● What you should do
Beginning with the first line below, output every record verbatim and leave out the images.

*** Given records Section Begins ***

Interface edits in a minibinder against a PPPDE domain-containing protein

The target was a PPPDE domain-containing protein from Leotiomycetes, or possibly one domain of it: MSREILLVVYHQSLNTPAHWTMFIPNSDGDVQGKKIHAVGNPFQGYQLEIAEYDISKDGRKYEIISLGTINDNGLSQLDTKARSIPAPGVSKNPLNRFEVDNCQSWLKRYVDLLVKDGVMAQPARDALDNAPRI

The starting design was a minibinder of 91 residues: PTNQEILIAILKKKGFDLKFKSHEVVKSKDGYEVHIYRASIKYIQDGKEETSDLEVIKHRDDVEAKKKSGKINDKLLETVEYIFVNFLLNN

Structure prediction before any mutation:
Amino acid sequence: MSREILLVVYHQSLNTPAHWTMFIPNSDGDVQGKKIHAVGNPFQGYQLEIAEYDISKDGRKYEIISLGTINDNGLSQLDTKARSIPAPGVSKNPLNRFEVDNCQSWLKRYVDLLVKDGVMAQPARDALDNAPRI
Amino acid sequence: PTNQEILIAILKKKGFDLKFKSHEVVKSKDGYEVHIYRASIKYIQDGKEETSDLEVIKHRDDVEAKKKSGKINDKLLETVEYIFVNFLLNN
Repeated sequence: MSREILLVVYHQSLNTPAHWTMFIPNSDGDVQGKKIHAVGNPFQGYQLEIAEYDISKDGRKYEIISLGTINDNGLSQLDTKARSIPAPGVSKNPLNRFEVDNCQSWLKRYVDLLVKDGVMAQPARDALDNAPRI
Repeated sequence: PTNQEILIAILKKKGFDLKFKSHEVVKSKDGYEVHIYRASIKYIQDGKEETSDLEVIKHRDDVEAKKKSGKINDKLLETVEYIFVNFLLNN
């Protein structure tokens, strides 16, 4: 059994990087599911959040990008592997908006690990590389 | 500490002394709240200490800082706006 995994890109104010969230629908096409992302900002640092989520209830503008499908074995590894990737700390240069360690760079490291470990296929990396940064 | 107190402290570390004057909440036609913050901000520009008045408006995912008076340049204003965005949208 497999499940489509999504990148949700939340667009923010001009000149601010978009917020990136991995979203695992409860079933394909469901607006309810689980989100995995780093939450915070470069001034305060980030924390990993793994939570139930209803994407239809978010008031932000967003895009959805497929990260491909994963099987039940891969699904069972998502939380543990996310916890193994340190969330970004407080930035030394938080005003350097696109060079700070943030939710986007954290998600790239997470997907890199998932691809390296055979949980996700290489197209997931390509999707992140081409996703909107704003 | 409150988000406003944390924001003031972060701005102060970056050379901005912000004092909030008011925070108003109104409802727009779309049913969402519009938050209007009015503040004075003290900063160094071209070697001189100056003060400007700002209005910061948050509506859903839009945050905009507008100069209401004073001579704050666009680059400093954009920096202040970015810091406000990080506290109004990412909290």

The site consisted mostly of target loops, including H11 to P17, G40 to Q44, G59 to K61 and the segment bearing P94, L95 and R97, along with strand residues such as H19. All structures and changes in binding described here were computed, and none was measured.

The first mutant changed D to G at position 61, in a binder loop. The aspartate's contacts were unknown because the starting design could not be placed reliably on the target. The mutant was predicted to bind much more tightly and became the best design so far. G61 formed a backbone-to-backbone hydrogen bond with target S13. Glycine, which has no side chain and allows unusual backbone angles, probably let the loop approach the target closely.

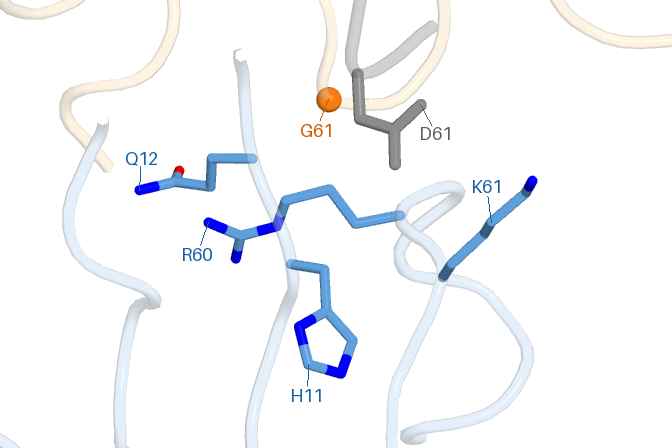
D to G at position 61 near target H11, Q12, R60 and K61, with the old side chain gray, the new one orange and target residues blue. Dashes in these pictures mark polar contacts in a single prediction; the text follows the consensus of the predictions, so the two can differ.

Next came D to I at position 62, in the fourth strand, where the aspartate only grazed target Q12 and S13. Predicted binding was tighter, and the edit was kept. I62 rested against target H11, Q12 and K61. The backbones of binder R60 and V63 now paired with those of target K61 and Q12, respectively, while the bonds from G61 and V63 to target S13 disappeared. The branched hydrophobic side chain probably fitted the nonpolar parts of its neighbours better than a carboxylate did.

*** Given records Section Ends ***

● Answer to the problem
Interface edits in a minibinder against a PPPDE domain-containing protein

The target was a PPPDE domain-containing protein from Leotiomycetes, or possibly one domain of it: MSREILLVVYHQSLNTPAHWTMFIPNSDGDVQGKKIHAVGNPFQGYQLEIAEYDISKDGRKYEIISLGTINDNGLSQLDTKARSIPAPGVSKNPLNRFEVDNCQSWLKRYVDLLVKDGVMAQPARDALDNAPRI

The starting design was a minibinder of 91 residues: PTNQEILIAILKKKGFDLKFKSHEVVKSKDGYEVHIYRASIKYIQDGKEETSDLEVIKHRDDVEAKKKSGKINDKLLETVEYIFVNFLLNN

Structure prediction before any mutation:
Amino acid sequence: MSREILLVVYHQSLNTPAHWTMFIPNSDGDVQGKKIHAVGNPFQGYQLEIAEYDISKDGRKYEIISLGTINDNGLSQLDTKARSIPAPGVSKNPLNRFEVDNCQSWLKRYVDLLVKDGVMAQPARDALDNAPRI
Amino acid sequence: PTNQEILIAILKKKGFDLKFKSHEVVKSKDGYEVHIYRASIKYIQDGKEETSDLEVIKHRDDVEAKKKSGKINDKLLETVEYIFVNFLLNN
Repeated sequence: MSREILLVVYHQSLNTPAHWTMFIPNSDGDVQGKKIHAVGNPFQGYQLEIAEYDISKDGRKYEIISLGTINDNGLSQLDTKARSIPAPGVSKNPLNRFEVDNCQSWLKRYVDLLVKDGVMAQPARDALDNAPRI
Repeated sequence: PTNQEILIAILKKKGFDLKFKSHEVVKSKDGYEVHIYRASIKYIQDGKEETSDLEVIKHRDDVEAKKKSGKINDKLLETVEYIFVNFLLNN
């Protein structure tokens, strides 16, 4: 059994990087599911959040990008592997908006690990590389 | 500490002394709240200490800082706006 995994890109104010969230629908096409992302900002640092989520209830503008499908074995590894990737700390240069360690760079490291470990296929990396940064 | 107190402290570390004057909440036609913050901000520009008045408006995912008076340049204003965005949208 497999499940489509999504990148949700939340667009923010001009000149601010978009917020990136991995979203695992409860079933394909469901607006309810689980989100995995780093939450915070470069001034305060980030924390990993793994939570139930209803994407239809978010008031932000967003895009959805497929990260491909994963099987039940891969699904069972998502939380543990996310916890193994340190969330970004407080930035030394938080005003350097696109060079700070943030939710986007954290998600790239997470997907890199998932691809390296055979949980996700290489197209997931390509999707992140081409996703909107704003 | 409150988000406003944390924001003031972060701005102060970056050379901005912000004092909030008011925070108003109104409802727009779309049913969402519009938050209007009015503040004075003290900063160094071209070697001189100056003060400007700002209005910061948050509506859903839009945050905009507008100069209401004073001579704050666009680059400093954009920096202040970015810091406000990080506290109004990412909290």

The site consisted mostly of target loops, including H11 to P17, G40 to Q44, G59 to K61 and the segment bearing P94, L95 and R97, along with strand residues such as H19. All structures and changes in binding described here were computed, and none was measured.

The first mutant changed D to G at position 61, in a binder loop. The aspartate's contacts were unknown because the starting design could not be placed reliably on the target. The mutant was predicted to bind much more tightly and became the best design so far. G61 formed a backbone-to-backbone hydrogen bond with target S13. Glycine, which has no side chain and allows unusual backbone angles, probably let the loop approach the target closely.

D to G at position 61 near target H11, Q12, R60 and K61, with the old side chain gray, the new one orange and target residues blue. Dashes in these pictures mark polar contacts in a single prediction; the text follows the consensus of the predictions, so the two can differ.

Next came D to I at position 62, in the fourth strand, where the aspartate only grazed target Q12 and S13. Predicted binding was tighter, and the edit was kept. I62 rested against target H11, Q12 and K61. The backbones of binder R60 and V63 now paired with those of target K61 and Q12, respectively, while the bonds from G61 and V63 to target S13 disappeared. The branched hydrophobic side chain probably fitted the nonpolar parts of its neighbours better than a carboxylate did.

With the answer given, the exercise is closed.